What Dark Clouds Hide
Page 27
Beside the double automatic gates was a door Joachim had peeped into when they arrived. She opened it and went inside, her hands fumbling first on one side of the door frame, then the other, in the semi-darkness. At last two fluorescent tubes on the ceiling flickered and then subsided recalcitrantly after a few seconds, bathing the garage in a harsh, bluish-white light.
‘Hello?’ Johanne said to the Mercedes parked nearest and the elegant Porsche by its side. ‘Anybody here?’

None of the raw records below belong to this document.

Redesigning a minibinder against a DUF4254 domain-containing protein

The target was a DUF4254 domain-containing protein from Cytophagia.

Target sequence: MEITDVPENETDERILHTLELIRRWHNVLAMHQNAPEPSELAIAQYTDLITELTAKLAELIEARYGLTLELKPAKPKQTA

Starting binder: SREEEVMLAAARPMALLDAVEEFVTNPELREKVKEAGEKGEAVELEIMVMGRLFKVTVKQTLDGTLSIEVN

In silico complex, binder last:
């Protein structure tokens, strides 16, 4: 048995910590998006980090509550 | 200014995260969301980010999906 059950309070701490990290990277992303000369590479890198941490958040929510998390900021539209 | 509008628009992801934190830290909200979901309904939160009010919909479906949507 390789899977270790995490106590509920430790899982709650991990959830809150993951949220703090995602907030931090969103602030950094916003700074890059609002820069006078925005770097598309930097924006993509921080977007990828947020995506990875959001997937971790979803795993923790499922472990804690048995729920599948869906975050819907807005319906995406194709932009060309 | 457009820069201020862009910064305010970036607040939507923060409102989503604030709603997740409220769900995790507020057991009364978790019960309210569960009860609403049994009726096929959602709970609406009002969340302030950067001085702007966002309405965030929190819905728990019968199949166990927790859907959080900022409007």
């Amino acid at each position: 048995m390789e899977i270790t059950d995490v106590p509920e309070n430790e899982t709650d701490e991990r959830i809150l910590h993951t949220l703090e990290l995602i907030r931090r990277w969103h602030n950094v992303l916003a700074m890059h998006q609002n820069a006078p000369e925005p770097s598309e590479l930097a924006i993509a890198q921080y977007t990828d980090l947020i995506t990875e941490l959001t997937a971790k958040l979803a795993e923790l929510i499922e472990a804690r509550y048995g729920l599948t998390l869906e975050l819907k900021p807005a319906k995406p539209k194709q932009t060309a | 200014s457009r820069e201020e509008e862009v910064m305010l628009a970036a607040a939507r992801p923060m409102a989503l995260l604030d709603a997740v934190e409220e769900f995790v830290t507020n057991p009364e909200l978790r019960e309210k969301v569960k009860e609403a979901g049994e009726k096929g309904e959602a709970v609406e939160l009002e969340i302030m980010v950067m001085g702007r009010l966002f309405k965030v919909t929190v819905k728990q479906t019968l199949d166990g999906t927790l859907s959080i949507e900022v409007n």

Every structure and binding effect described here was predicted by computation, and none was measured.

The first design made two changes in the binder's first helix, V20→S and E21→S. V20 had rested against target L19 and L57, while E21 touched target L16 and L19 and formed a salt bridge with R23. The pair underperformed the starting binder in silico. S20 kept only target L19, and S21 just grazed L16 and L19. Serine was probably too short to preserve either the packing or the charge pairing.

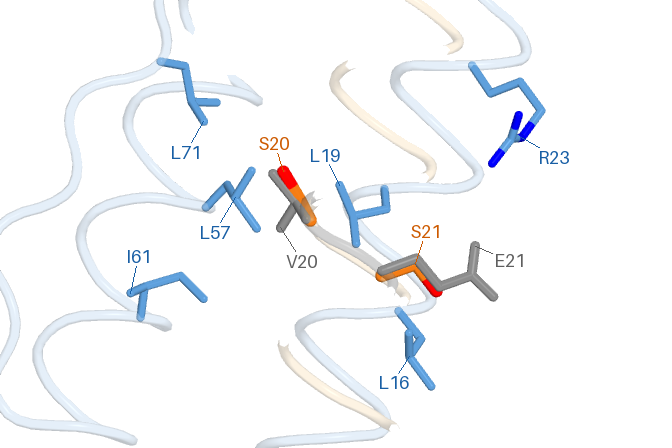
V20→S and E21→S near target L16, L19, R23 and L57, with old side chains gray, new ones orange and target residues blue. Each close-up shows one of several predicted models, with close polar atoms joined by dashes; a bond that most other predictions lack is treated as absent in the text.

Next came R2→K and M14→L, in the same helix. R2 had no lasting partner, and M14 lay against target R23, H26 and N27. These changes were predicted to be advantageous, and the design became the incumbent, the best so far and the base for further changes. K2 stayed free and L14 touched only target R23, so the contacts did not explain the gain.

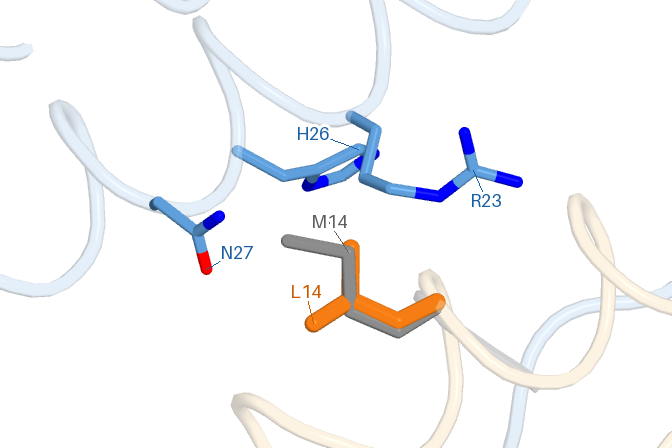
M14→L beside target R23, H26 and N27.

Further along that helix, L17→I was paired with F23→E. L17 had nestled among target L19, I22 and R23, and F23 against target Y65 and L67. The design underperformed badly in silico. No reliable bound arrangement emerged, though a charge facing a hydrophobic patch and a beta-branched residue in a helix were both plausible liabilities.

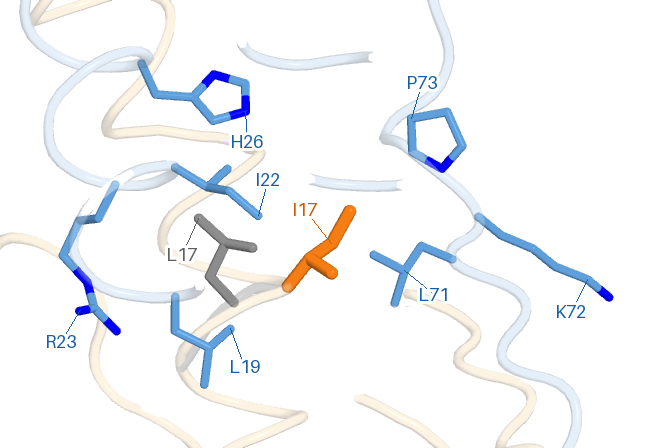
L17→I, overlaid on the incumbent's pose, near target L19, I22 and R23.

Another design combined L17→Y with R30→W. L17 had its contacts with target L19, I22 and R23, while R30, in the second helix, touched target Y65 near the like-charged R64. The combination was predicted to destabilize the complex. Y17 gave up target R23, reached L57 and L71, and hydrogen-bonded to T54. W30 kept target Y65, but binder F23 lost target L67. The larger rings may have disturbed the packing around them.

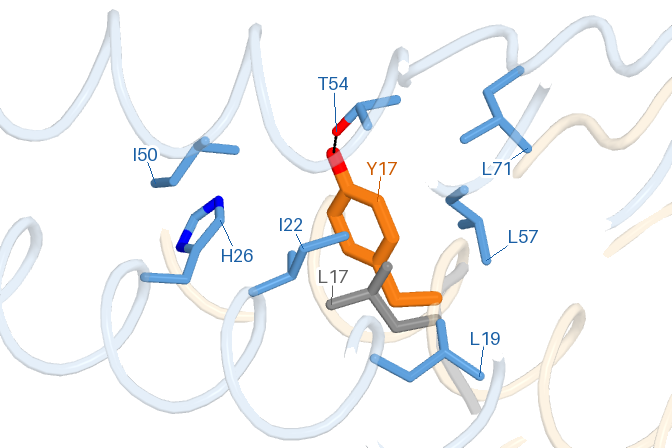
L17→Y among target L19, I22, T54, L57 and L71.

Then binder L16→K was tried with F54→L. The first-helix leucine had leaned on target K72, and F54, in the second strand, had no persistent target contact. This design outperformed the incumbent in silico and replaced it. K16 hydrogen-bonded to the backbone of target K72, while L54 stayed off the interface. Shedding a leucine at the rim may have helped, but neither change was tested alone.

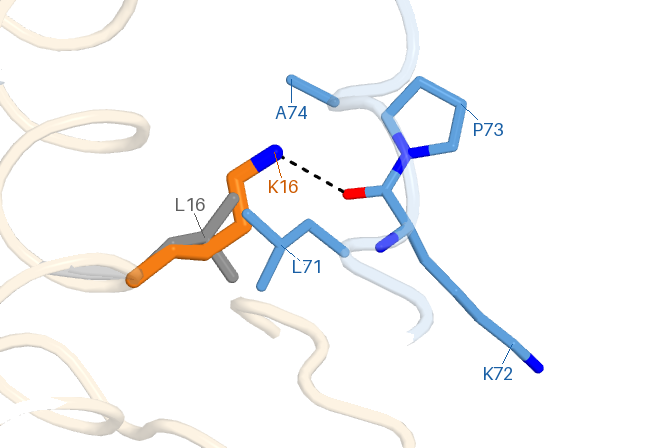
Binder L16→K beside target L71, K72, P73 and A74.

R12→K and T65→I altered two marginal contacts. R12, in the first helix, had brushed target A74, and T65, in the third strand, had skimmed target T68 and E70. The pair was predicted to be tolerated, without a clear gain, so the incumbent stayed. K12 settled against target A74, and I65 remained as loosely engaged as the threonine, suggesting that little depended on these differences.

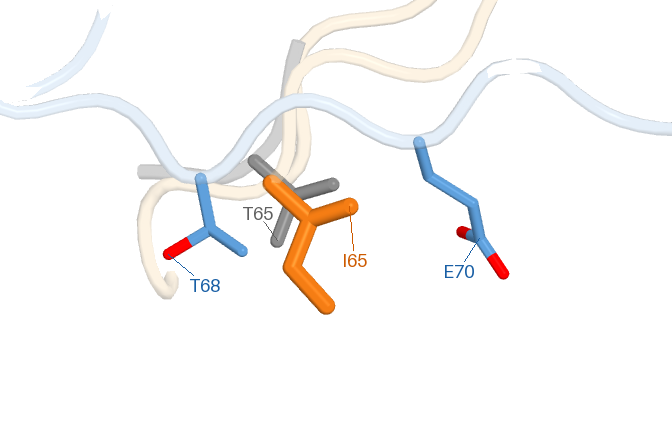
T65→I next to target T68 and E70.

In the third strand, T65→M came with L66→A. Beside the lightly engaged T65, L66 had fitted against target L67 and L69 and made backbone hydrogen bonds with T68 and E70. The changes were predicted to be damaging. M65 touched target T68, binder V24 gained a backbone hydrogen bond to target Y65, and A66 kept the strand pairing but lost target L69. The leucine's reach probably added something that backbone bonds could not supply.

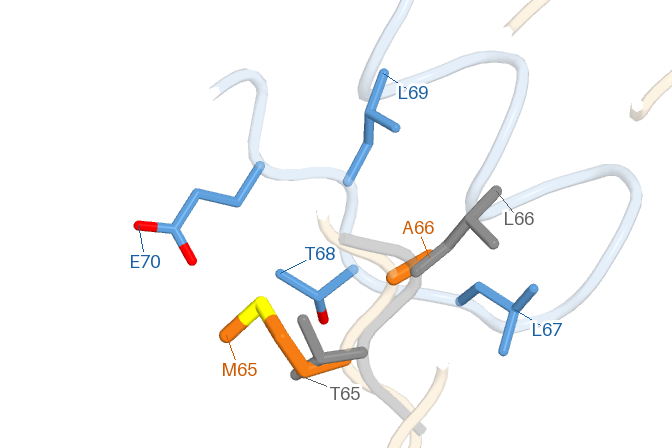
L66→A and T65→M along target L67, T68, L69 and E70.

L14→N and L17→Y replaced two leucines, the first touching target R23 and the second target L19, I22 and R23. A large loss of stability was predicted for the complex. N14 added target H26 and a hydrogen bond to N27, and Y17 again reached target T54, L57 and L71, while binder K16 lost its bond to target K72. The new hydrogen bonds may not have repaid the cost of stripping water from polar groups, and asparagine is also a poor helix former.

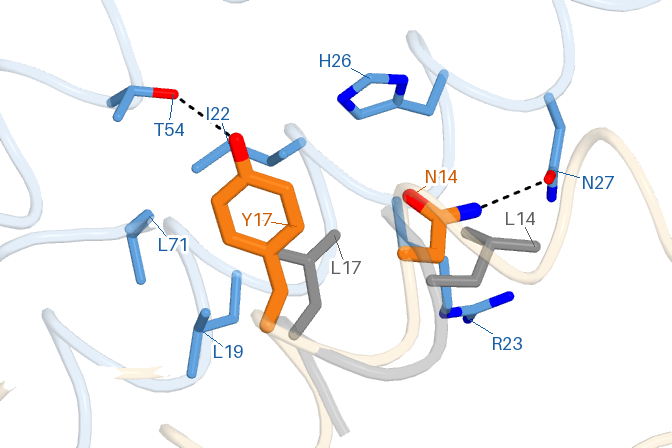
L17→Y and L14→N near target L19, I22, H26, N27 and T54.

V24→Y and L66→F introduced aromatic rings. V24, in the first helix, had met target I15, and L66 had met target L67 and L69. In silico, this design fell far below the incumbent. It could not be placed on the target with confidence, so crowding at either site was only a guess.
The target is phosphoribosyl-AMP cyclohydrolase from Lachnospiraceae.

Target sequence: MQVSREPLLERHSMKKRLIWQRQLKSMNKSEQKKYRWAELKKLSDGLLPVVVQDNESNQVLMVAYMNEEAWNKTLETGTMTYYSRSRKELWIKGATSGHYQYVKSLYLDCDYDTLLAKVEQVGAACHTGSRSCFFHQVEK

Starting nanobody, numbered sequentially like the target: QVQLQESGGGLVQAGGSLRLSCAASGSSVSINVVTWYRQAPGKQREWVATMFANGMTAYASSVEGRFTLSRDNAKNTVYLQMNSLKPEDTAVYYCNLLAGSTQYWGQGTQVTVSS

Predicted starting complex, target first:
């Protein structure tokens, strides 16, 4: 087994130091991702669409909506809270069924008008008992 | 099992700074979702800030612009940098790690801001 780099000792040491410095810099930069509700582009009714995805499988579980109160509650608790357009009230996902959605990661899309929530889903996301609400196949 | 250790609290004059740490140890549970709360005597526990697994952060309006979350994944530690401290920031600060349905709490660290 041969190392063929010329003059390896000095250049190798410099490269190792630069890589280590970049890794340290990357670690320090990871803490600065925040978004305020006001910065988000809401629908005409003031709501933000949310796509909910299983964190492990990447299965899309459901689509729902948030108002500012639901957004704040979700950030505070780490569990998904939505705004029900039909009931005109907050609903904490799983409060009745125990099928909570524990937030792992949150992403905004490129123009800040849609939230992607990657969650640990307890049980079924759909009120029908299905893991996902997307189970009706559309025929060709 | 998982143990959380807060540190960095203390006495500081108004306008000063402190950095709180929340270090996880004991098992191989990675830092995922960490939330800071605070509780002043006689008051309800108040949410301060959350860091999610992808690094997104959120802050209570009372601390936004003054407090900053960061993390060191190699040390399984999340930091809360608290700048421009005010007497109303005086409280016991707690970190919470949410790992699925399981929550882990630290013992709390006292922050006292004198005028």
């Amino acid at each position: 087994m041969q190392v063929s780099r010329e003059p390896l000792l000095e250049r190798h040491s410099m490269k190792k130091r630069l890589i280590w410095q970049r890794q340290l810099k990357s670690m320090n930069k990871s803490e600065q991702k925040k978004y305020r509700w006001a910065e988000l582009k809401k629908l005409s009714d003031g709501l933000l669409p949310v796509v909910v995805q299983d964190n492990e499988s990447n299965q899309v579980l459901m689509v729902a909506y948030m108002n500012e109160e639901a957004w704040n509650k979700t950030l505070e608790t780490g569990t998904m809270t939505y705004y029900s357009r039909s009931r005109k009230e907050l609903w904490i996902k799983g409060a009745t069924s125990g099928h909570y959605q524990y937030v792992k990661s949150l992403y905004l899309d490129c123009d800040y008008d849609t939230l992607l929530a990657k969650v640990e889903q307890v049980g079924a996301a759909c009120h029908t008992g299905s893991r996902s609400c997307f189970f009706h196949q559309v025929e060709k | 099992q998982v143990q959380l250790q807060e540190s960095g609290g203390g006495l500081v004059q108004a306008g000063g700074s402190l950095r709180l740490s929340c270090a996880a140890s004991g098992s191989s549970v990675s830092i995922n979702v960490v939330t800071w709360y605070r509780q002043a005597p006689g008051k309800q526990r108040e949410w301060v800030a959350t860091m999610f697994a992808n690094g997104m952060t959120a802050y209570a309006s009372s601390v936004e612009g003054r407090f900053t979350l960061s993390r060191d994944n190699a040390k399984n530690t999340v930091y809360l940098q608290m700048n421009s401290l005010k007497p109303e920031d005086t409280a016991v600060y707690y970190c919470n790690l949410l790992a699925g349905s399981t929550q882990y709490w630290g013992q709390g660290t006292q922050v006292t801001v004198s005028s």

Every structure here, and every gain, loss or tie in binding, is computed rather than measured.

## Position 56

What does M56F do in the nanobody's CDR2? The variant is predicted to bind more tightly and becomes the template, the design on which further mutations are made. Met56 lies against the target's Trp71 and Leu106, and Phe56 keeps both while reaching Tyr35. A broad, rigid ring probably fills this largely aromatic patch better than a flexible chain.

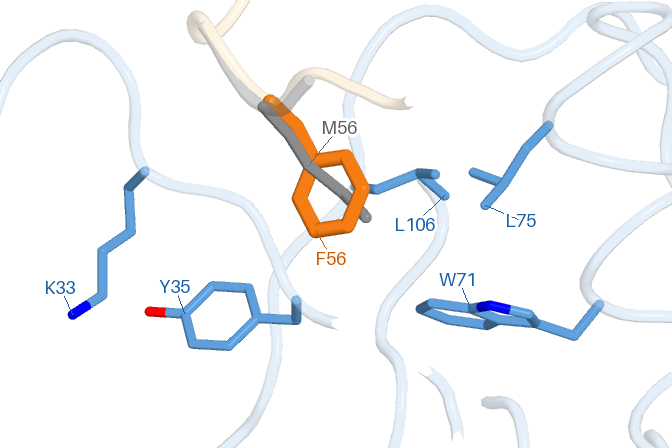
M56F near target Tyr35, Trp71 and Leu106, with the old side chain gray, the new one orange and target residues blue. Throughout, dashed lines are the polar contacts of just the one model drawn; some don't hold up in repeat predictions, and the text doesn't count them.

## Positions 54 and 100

No one answered. Johanne slowly skirted the enormous SUV. A boy’s bike threatened to fall from its wall-hooks when she happened upon it, and in the back corner she had to climb over a pile of four enormous winter tyres.
‘Jon,’ she said in an undertone, and came to a halt.
‘You can’t sit here,’ she said. ‘They’re worried about you. Ellen and your mother. Come on, let’s go inside.’
Still he did not respond. Did not look at her, did not do anything. He was staring at the exhaust pipe on the Porsche, not moving a muscle apart from his heaving breath. Johanne stepped over a pair of skis that had fallen from brackets on the wall and went over to him.
‘Can I sit down beside you?’ she asked soothingly.
Without receiving an answer, she arranged a wood-sack more comfortably on top of another one and sat down. She did not touch him.
‘What happened?’
He coughed almost inaudibly and opened his mouth to draw breath. Exhaled, closed his mouth and shook his head weakly.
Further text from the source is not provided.